The use of androgen receptor inhibitors is not required prior to study entry. For those patients receiving an anti-androgen agent (flutamide, bicalutamide, or nilutamide), for at least 6 consecutive months immediately prior to study entry, and are entering the trial due to a rise in PSA, they must demonstrate a continued rise in PSA within 4 weeks after stopping flutamide and within 6 weeks after stopping bicalutamide or nilutamide. Flutamide, nilutamide and bicalutamide disease progression requirements only apply to patients who have been on these drugs for at least the prior 6 months.
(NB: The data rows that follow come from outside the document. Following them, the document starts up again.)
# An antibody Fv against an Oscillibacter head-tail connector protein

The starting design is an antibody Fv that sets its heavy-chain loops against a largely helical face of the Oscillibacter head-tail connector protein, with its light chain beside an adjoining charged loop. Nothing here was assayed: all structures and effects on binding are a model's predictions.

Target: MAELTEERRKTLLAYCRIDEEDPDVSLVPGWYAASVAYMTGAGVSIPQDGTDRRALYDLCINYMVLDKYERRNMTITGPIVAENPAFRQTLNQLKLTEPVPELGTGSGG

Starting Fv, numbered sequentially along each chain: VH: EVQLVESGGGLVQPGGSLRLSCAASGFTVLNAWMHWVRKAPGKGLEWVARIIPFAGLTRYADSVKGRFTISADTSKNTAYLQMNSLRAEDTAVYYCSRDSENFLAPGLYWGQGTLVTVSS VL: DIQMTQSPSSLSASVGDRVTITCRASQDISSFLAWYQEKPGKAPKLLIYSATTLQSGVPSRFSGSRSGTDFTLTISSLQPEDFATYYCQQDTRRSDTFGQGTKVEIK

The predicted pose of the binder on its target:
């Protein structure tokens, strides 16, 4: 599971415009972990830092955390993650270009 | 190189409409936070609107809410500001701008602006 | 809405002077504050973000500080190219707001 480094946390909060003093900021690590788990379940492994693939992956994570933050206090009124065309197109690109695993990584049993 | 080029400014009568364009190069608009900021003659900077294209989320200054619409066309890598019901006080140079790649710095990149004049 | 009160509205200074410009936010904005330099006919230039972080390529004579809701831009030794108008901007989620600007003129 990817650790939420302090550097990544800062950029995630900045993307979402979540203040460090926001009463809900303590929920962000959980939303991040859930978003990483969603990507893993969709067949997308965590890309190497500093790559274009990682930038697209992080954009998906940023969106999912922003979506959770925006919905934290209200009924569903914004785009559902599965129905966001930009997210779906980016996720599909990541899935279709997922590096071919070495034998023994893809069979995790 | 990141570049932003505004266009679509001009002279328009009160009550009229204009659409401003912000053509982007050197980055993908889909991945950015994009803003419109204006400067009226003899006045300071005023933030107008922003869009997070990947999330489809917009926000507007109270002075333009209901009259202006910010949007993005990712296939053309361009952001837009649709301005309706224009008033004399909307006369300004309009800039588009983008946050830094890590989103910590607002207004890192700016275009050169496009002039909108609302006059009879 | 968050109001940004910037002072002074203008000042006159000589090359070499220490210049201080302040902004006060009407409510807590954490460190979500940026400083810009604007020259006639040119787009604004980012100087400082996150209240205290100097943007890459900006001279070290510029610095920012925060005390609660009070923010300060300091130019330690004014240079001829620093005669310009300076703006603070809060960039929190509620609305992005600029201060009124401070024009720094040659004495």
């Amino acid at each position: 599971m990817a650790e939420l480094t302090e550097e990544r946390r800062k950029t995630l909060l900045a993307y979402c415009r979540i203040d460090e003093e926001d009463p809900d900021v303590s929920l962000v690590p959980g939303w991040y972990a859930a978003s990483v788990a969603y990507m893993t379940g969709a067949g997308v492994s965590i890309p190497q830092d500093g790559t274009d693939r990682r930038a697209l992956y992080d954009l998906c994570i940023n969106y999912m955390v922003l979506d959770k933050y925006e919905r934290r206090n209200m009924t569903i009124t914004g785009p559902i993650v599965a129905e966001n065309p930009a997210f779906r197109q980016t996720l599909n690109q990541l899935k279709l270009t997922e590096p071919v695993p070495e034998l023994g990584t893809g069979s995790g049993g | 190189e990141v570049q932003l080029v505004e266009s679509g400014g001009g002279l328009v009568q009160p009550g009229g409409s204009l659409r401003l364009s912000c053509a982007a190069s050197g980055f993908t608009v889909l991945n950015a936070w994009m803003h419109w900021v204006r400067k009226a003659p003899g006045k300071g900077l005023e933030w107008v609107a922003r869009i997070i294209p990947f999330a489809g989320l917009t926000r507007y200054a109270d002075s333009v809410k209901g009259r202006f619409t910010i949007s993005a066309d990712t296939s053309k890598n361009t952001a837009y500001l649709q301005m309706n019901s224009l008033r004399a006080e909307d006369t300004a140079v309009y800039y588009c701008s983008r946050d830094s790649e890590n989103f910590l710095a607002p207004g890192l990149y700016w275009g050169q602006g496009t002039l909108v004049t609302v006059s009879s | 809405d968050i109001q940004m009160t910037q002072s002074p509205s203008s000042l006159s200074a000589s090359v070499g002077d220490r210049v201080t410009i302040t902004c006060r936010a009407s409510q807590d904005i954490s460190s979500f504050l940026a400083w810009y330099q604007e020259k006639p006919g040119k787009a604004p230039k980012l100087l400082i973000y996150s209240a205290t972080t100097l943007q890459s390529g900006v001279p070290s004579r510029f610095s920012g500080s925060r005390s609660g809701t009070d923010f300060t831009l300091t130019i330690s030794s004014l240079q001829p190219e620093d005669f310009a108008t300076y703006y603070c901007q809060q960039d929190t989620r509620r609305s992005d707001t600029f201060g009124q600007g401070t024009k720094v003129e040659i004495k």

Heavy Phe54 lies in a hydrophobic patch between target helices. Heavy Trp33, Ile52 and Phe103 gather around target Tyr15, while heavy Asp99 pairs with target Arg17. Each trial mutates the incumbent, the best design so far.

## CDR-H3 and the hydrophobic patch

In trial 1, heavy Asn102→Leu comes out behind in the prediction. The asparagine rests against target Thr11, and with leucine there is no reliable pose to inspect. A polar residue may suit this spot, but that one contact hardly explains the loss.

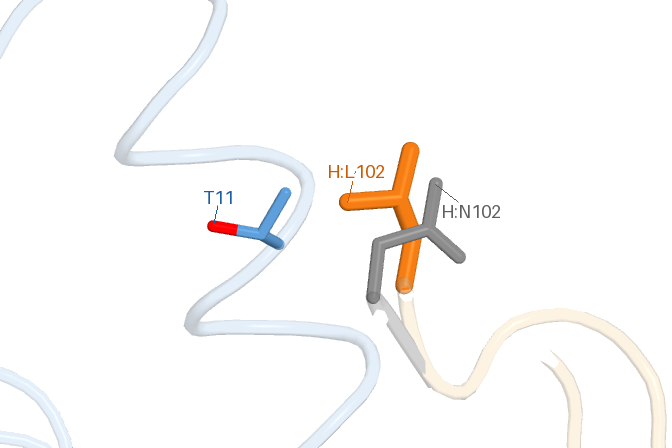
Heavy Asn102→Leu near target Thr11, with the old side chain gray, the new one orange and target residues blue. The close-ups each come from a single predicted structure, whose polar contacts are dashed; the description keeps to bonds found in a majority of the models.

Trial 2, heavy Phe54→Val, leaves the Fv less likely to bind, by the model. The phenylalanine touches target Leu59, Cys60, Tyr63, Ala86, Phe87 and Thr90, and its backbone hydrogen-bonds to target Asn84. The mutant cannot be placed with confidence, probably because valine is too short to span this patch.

• Histopathological confirmation of prostate cancer by the Laboratory of Pathology of the National Cancer Institute (NCI) Pathology Department of the Walter Reed National Military Medical Center or YALE is required prior to entering this study. Patients whose pathology specimens are no longer available may be enrolled if the patient has a clinical course that is consistent with prostate cancer and available documentation from an outside pathology laboratory of the diagnosis. All efforts should be made to have the material forwarded to the research team for use in correlative studies in cases where original tissue blocks or archival biopsy material is available.
• Patients must have metastatic disease, defined as at least one lesion on bone scan or at least one lesion that can be accurately measured in at least one dimension (longest diameter to be recorded for non-nodal lesions and short axis for nodal lesions) as greater than or equal to 20 mm with conventional techniques or as greater than or equal to 10 mm with spiral computed tomography (CT) scan, magnetic resonance imaging (MRI), or calipers by clinical exam.
• Patients must have a performance status of 0 to 2 according to the ECOG criteria.
• Patients must have adequate bone marrow, hepatic, and renal function with:
• Hemoglobin greater than or equal to 9 grams per deciliter
• Leukocytes greater than or equal to 3000 per microliters
• ANC greater than or equal to 1500 per microliters, without CSF support
• Platelets greater than or equal to 100,000 per microliters
• AST (SGOT) less than or equal to 2.5 times upper limit of normal (ULN)
• ALT (SGPT) less than or equal to 2.5 times upper limit of normal (ULN)
• Total serum bilirubin less than or equal to the upper limit of normal (ULN)
• Serum albumin greater than or equal to 2.8 grams per deciliters
• Serum phosphorus, calcium, magnesium, and potassium greater than or equal to LLN
• Lipase less than 2.0 times the upper limit of normal and no radiologic or clinical evidence of pancreatitis
• Creatinine less than or equal to 1.5 times institutional upper limits of normal

OR

• creatinine clearance of greater than or equal to 50 ml/min/1.73 m^2 for patients with creatinine levels above institutional normal by 24 hour urine.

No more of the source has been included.